• Instructions to follow: Beginning with the first line of the data below, extract each line up to and including the one containing "The two are". Copy them exactly and add nothing.

Records from a dataset:

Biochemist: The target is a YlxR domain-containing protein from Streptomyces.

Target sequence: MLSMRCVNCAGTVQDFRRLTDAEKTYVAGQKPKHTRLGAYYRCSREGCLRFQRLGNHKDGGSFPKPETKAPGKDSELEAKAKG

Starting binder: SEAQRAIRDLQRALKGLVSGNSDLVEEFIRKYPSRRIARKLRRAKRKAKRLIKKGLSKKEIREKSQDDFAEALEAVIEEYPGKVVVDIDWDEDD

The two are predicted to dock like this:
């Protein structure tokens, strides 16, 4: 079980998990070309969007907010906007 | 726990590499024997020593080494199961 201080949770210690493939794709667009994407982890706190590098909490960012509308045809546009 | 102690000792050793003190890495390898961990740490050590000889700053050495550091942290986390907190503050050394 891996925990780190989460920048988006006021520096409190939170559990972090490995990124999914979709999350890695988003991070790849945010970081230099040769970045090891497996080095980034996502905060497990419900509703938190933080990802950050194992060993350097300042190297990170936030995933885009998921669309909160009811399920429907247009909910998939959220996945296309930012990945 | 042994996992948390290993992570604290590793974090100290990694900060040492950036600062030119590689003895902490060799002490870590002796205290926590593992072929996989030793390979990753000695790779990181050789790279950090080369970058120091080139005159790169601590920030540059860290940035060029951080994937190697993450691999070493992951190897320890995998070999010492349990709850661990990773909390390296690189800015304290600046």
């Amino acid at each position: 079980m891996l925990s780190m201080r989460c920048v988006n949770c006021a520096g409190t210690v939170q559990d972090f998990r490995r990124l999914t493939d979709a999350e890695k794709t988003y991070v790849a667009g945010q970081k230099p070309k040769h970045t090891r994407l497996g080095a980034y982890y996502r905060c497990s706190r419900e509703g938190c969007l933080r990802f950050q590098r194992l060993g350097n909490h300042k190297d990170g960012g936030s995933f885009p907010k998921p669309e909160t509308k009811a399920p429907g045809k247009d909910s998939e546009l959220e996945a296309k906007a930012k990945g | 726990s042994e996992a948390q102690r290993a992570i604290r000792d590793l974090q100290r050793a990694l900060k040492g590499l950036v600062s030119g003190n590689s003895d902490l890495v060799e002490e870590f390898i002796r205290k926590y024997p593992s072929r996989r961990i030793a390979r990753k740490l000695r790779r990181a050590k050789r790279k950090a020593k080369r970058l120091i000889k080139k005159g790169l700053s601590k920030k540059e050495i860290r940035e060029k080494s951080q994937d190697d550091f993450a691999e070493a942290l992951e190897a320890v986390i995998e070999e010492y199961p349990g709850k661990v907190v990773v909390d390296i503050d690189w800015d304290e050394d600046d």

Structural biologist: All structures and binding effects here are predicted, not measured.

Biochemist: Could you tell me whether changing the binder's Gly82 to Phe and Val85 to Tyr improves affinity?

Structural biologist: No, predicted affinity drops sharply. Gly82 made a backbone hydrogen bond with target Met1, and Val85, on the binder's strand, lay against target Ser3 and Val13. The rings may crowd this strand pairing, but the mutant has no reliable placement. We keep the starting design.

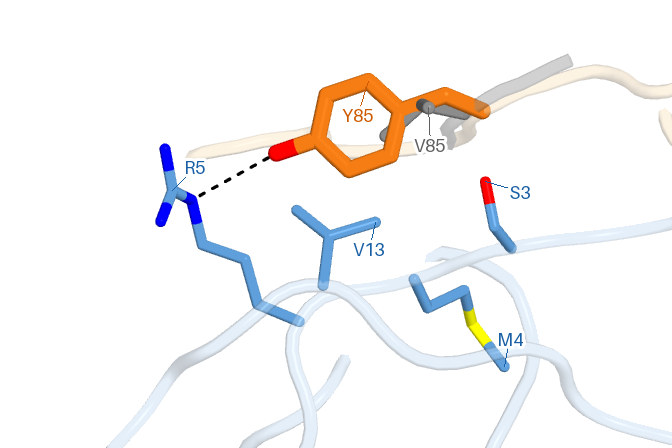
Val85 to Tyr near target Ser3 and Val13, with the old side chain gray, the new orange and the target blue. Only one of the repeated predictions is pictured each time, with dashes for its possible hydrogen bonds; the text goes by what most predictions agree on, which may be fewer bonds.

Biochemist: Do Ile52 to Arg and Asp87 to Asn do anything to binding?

• Problem solution:
Biochemist: The target is a YlxR domain-containing protein from Streptomyces.

Target sequence: MLSMRCVNCAGTVQDFRRLTDAEKTYVAGQKPKHTRLGAYYRCSREGCLRFQRLGNHKDGGSFPKPETKAPGKDSELEAKAKG

Starting binder: SEAQRAIRDLQRALKGLVSGNSDLVEEFIRKYPSRRIARKLRRAKRKAKRLIKKGLSKKEIREKSQDDFAEALEAVIEEYPGKVVVDIDWDEDD

The two are predicted to dock like this:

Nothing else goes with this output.